How would you explain the main findings of your paper to non-scientific family and friends?

I study a heart disease called cardiomyopathy associated with mutations in the ELAC2 gene. Babies born with such mutations die from heart failure before their first birthday. To date, no studies have been done to investigate how these variants of the ELAC2 gene are causing such severe heart defects. In my research, I model ELAC2-linked cardiomyopathy in fruit flies. Mutations of the fly version of the ELAC2 gene have the same effect in flies as they do in humans; they cause early death, heart wall thickening and reduction of heart contractility. These findings provide the first experimental evidence that the severe heart damage in human patients is indeed caused by the ELAC2 mutations and not by any other factor. In addition, I have found that mutant fly hearts exhibit fibrosis, increased cardiomyocyte (heart cell) ploidy and increased number of cardiomyocyte nuclei. The last finding opens up the possibility that the stress associated with mutations results in the heart cells either replicating or forming two nuclei per cell instead of one. This is exciting because neither fly nor human heart cells are known to proliferate during adult life and my finding could uncover a previously unknown mechanism. Altogether, these findings provide more information about the heart damage associated with ELAC2 mutations. I further plan on using the fly model that I generated to study cellular processes underlying this cardiomyopathy.

What are the potential implications of these results for your field of research?

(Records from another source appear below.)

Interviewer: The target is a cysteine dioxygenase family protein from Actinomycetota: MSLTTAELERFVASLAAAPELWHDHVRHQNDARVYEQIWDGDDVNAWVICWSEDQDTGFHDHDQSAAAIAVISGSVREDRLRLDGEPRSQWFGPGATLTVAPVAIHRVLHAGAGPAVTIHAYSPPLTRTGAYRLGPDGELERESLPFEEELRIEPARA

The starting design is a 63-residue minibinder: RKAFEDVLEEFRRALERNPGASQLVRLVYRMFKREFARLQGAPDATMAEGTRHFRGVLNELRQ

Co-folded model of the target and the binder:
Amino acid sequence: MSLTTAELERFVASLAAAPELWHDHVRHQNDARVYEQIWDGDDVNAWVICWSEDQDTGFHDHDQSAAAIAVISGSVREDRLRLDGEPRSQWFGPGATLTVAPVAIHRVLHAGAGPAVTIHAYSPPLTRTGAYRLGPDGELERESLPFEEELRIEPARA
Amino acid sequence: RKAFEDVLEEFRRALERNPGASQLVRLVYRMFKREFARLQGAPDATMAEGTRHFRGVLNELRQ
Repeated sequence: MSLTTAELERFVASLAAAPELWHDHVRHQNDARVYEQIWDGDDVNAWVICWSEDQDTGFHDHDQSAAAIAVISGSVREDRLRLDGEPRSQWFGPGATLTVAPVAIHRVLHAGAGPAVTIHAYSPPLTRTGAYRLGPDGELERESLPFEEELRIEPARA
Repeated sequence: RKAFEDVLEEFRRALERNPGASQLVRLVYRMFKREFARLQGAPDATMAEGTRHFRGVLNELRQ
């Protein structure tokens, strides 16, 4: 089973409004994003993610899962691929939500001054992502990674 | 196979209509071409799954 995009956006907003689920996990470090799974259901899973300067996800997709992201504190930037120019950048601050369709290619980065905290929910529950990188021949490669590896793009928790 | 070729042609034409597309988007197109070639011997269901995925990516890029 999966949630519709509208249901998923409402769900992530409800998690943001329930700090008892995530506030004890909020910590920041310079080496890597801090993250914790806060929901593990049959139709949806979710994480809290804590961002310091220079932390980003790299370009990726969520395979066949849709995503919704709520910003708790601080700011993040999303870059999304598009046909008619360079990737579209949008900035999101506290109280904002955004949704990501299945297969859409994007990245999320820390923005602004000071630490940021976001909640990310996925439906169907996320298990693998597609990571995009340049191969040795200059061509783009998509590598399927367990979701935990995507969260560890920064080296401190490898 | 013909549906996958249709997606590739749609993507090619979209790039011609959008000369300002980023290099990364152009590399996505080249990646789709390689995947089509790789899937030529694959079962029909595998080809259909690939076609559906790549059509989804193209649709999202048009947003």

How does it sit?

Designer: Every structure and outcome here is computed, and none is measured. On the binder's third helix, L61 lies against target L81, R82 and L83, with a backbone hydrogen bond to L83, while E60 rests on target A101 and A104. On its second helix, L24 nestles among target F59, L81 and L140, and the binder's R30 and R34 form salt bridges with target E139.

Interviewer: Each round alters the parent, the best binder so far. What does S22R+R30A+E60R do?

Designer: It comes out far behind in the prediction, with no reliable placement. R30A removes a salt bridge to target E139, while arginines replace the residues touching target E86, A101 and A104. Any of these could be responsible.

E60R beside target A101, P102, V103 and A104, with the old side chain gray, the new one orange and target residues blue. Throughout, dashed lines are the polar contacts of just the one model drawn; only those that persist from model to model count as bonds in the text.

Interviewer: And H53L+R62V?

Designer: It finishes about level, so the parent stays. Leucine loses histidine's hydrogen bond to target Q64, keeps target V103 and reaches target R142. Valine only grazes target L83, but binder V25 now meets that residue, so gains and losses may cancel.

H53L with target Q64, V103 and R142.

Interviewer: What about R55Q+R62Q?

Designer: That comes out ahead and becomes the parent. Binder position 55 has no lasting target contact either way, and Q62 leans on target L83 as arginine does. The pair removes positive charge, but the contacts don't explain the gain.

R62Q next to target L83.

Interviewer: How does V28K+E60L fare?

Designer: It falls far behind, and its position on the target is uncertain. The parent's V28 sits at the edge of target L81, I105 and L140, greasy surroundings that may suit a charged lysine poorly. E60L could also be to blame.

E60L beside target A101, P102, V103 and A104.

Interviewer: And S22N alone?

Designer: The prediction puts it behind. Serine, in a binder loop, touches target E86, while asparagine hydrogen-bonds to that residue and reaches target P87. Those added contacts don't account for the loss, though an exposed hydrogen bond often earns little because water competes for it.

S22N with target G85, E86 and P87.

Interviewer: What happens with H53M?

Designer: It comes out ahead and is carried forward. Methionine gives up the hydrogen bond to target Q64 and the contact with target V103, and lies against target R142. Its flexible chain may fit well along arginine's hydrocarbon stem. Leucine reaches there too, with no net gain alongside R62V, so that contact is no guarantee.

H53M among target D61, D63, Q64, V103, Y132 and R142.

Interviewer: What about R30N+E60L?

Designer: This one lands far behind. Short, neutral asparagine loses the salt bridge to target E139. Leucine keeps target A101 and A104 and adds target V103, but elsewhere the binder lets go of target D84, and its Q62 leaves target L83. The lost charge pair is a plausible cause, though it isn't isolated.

These results could potentially lead to inclusion of the ELAC2 gene in genetic screens for predisposition to heart disease. Having this knowledge will help not only to increase the chances of diagnosing heart diseases, but could also potentially lead to a targeted treatment.

What are the main advantages and drawbacks of the model system you have used as it relates to the disease you are investigating?

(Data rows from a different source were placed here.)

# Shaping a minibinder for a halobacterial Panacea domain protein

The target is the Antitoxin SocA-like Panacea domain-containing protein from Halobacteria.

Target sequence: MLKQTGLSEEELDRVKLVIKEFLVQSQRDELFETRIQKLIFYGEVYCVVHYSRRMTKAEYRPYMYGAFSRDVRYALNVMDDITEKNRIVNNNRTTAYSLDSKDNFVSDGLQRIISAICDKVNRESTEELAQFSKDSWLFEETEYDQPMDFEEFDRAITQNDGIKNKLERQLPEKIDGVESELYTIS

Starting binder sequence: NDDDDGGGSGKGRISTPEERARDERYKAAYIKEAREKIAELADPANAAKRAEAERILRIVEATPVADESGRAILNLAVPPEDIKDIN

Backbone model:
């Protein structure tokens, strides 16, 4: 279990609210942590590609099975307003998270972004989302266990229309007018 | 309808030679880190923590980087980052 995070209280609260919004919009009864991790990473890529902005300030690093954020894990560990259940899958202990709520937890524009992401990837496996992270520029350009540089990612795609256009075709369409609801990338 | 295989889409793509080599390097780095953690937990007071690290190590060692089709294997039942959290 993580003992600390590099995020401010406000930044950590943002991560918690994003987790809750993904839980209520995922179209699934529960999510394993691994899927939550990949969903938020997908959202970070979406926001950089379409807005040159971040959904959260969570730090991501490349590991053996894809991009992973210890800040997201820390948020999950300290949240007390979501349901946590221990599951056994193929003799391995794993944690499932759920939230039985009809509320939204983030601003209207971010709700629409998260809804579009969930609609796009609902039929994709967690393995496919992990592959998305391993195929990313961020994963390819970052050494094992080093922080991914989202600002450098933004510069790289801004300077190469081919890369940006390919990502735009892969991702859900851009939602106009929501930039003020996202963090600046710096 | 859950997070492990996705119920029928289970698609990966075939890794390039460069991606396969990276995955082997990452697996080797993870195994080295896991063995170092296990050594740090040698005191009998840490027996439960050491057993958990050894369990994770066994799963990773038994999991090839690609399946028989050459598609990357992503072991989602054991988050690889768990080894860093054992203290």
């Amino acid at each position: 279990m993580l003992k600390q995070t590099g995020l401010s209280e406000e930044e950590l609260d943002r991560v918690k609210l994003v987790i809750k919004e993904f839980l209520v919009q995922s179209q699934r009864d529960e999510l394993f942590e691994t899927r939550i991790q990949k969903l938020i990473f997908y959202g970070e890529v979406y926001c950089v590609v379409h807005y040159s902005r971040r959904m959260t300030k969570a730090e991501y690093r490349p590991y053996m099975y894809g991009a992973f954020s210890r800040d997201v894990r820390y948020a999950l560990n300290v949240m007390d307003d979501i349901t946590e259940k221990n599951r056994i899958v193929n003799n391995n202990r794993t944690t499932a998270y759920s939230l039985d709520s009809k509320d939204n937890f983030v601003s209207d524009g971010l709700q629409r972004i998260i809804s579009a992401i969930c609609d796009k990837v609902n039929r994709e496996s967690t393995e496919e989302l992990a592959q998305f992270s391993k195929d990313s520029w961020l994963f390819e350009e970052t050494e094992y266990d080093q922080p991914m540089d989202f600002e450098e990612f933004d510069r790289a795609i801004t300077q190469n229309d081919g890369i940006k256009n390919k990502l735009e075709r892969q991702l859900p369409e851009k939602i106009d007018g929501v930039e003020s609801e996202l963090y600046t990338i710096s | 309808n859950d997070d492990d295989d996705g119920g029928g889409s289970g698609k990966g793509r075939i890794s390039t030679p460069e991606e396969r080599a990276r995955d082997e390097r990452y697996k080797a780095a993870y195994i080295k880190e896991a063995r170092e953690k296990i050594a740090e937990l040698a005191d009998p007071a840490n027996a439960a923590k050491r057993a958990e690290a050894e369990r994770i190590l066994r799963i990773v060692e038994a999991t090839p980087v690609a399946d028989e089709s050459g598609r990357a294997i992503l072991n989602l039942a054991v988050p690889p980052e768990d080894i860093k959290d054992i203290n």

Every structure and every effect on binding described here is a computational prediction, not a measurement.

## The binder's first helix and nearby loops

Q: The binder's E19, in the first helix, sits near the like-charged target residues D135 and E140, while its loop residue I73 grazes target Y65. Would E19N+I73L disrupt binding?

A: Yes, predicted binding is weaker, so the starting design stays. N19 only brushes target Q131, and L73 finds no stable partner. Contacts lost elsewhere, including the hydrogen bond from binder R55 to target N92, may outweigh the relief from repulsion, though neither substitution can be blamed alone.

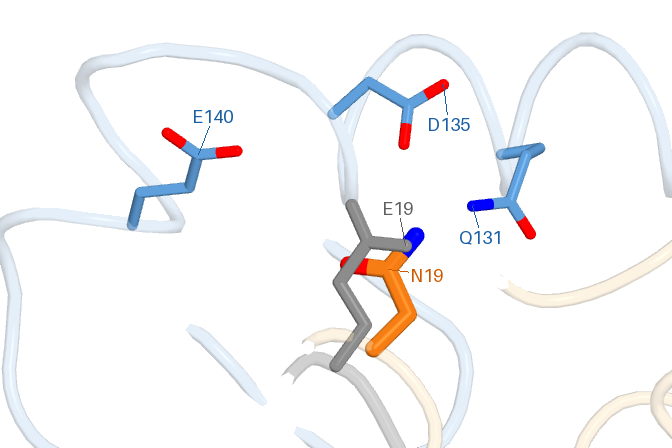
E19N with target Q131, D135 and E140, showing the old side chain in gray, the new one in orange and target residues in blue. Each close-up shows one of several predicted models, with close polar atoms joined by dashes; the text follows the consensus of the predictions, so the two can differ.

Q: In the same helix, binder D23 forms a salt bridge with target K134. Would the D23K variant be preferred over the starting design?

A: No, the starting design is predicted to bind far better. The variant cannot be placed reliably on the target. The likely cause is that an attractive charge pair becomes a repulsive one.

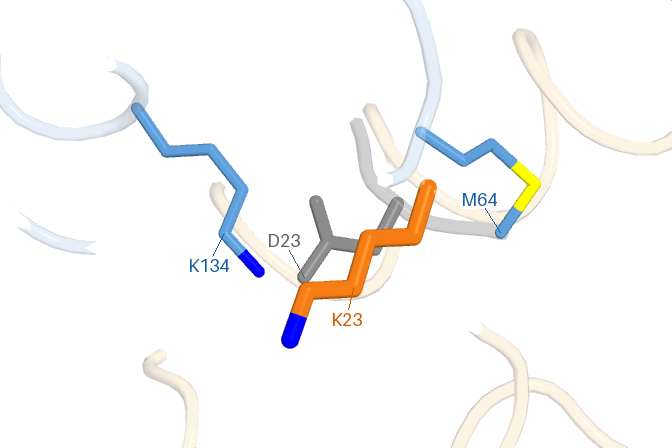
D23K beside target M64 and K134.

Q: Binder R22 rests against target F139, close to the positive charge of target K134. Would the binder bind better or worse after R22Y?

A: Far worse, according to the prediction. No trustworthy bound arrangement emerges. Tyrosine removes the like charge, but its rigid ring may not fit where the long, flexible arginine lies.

The main advantage of the Drosophila fruit fly as a model system is the multitude of genetic tools that allows modification of the fly genome to introduce the desired mutations or markers with ease and in a relatively short time. The only drawback I can think of is that it is not a mammal, so I always have to convince other people that the similarities between fly heart and human heart are striking.

What has surprised you the most while conducting your research?

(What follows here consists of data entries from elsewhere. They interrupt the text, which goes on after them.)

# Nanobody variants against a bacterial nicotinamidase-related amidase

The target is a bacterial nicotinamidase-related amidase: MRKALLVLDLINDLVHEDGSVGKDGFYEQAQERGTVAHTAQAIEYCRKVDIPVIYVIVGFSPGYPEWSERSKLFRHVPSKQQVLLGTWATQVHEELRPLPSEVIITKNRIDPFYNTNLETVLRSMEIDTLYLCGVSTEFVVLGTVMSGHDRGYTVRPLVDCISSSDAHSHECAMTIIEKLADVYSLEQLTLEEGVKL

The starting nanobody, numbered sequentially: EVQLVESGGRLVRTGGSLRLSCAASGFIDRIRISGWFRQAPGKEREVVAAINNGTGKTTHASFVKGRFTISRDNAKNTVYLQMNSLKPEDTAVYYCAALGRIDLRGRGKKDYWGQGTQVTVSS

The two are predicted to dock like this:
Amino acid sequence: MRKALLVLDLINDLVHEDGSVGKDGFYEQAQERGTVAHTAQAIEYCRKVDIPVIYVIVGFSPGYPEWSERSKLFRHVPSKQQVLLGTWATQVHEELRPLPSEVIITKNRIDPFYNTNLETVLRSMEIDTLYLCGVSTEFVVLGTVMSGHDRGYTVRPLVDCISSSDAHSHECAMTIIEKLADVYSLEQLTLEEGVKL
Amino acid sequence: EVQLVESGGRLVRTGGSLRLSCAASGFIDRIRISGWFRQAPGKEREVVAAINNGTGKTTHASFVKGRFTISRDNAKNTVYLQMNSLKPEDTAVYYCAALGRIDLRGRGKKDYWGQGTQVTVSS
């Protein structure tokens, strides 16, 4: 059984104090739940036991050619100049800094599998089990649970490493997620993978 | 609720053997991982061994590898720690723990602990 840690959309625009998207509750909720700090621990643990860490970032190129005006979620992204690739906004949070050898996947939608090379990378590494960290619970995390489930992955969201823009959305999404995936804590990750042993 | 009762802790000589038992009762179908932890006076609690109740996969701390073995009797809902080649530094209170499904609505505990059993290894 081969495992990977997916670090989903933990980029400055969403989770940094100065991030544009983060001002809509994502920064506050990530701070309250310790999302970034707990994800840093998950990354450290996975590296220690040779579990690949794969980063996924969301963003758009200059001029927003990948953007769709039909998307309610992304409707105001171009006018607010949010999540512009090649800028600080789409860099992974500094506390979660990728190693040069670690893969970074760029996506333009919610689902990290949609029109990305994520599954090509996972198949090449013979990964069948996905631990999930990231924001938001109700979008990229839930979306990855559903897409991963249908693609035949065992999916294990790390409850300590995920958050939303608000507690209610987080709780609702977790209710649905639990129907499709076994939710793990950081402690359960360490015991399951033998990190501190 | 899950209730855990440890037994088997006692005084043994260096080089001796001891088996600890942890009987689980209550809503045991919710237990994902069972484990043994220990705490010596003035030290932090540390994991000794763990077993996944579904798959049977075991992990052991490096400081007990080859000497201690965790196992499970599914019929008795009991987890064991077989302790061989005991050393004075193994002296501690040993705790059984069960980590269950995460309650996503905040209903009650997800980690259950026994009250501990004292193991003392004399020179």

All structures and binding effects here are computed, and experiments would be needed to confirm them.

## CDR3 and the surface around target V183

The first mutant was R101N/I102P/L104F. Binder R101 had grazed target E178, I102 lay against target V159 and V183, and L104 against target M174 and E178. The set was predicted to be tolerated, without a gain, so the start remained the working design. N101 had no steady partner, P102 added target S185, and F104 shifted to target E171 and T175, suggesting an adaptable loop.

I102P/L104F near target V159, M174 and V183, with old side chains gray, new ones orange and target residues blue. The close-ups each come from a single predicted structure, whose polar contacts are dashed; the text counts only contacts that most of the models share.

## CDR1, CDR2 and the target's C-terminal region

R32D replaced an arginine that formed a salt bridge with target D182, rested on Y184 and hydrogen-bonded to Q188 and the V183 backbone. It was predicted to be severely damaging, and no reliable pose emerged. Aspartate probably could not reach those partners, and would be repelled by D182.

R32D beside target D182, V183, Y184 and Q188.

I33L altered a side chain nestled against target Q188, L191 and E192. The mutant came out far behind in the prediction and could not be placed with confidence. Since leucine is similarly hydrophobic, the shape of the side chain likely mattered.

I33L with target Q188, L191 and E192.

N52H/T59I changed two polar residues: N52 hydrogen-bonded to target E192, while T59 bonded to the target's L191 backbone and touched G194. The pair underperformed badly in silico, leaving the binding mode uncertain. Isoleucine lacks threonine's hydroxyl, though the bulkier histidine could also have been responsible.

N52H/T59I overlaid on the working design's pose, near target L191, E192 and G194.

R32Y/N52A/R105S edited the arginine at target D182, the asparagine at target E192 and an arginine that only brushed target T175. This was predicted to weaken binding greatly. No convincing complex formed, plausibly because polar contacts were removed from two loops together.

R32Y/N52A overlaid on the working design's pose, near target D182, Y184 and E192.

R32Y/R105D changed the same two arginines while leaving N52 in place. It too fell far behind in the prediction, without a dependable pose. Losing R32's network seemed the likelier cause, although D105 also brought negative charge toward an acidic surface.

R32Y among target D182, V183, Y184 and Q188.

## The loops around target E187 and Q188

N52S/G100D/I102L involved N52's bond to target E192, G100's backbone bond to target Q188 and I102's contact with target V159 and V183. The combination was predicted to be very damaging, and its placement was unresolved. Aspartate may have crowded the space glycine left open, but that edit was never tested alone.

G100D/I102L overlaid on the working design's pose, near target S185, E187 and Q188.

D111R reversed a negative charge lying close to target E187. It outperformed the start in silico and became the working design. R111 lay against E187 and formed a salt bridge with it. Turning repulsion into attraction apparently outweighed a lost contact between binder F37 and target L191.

I think that the great similarity of the symptoms associated with ELAC2 mutations between humans and flies was very surprising to me. When, for the first time, I saw a hypertrophied heart wall in mutant flies, I was like ‘Woah, I can't believe that it actually worked!’.

What do you think is the most significant challenge impacting your research at this time, and how will this be addressed over the next 10 years?

Modeling human heart diseases in flies is a relatively recent trend; therefore, there are not too many tools yet to study the anatomy and physiology of fly heart. Yet, I believe as it becomes convincingly clear that the fly heart is an excellent model system for human pathologies, more instruments and methods will be developed to allow for easy diagnosis.

What changes do you think could improve the professional lives of early-career scientists?

I think increased government funding would allow early-career scientists to pursue their passion.

What's next for you?

After defending my thesis, I will be looking for jobs in gene therapy industry. I am excited to apply my skills and knowledge to help develop treatments for people suffering from various ailments.